- _TASK TO CARRY OUT_
Scan the records for "close". Show the matching lines.

──────────────────────────────

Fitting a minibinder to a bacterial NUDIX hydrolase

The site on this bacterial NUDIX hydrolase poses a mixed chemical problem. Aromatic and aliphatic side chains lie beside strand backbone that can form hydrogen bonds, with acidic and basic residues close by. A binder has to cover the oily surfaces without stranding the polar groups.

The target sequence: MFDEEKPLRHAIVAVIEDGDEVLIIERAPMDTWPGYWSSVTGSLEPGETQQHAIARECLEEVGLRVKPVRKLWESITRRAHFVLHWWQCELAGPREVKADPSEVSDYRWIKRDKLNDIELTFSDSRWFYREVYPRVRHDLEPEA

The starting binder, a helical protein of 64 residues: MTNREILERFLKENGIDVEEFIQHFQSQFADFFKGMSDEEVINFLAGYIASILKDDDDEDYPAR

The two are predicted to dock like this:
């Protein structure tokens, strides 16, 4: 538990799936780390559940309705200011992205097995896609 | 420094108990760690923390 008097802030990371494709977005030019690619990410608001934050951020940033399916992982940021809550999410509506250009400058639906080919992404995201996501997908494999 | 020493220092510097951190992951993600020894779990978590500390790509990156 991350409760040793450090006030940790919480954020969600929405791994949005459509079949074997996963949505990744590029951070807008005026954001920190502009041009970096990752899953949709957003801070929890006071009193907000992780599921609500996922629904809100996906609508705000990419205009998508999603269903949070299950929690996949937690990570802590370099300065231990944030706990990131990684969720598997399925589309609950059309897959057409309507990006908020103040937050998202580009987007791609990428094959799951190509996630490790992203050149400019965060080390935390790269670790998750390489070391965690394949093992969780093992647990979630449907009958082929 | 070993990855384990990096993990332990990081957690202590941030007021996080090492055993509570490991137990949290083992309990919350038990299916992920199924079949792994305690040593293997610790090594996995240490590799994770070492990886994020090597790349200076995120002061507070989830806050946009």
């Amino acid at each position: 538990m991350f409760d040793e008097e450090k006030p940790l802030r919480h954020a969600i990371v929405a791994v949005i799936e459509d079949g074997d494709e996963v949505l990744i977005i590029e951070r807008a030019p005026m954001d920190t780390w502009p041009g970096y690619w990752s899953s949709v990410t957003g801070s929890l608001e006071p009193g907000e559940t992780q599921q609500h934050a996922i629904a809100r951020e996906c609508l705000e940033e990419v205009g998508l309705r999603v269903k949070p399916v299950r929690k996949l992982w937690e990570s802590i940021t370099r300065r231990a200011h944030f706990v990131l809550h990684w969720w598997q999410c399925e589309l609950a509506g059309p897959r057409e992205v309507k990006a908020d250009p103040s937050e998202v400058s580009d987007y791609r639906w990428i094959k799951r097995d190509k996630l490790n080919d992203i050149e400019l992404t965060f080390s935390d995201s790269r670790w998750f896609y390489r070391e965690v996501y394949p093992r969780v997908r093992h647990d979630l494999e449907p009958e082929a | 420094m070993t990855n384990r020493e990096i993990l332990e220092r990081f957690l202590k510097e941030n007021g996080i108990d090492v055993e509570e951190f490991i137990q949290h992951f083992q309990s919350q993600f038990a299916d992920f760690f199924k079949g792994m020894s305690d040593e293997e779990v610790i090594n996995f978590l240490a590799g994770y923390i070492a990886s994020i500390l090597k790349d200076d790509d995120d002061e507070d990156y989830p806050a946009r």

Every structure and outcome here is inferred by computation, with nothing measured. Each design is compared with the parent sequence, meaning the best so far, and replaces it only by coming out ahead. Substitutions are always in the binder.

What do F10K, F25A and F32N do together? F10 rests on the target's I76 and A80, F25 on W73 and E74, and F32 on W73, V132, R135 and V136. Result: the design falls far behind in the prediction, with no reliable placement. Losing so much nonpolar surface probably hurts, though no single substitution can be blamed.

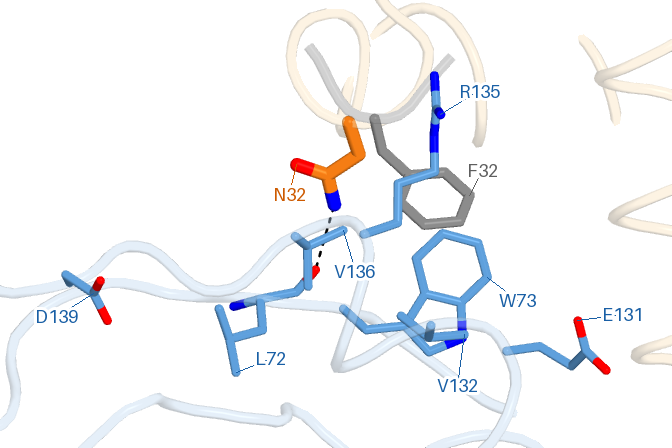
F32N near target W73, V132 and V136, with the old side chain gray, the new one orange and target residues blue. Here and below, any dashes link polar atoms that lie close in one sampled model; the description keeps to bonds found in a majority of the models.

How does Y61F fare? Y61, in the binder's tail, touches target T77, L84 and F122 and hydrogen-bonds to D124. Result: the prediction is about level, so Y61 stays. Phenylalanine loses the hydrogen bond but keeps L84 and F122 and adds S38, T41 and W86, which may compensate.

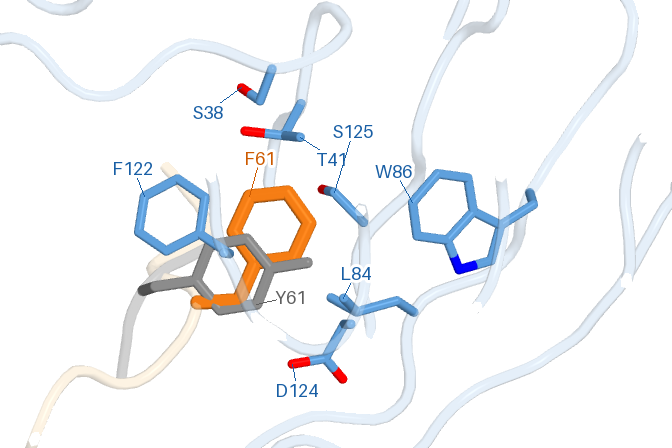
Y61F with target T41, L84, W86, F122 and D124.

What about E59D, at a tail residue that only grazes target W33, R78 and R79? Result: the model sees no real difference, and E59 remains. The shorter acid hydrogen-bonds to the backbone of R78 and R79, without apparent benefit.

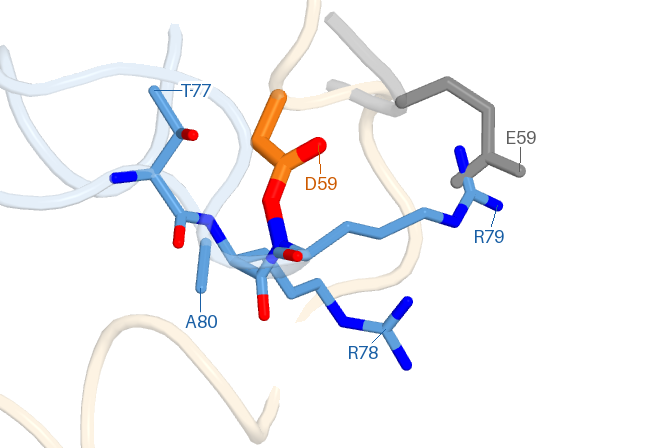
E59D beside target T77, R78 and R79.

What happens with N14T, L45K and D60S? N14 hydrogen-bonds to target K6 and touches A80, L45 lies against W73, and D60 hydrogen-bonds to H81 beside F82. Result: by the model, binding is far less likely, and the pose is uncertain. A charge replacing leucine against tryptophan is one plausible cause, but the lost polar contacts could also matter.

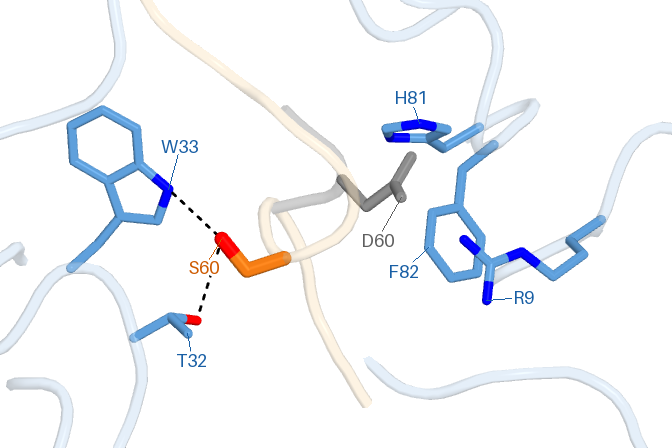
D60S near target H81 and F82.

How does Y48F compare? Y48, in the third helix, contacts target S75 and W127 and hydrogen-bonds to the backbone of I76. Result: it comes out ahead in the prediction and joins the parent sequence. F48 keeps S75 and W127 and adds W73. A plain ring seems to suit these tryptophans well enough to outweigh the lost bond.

──────────────────────────────

- _YOUR SOLUTION_
The site on this bacterial NUDIX hydrolase poses a mixed chemical problem. Aromatic and aliphatic side chains lie beside strand backbone that can form hydrogen bonds, with acidic and basic residues close by. A binder has to cover the oily surfaces without stranding the polar groups.
F32N near target W73, V132 and V136, with the old side chain gray, the new one orange and target residues blue. Here and below, any dashes link polar atoms that lie close in one sampled model; the description keeps to bonds found in a majority of the models.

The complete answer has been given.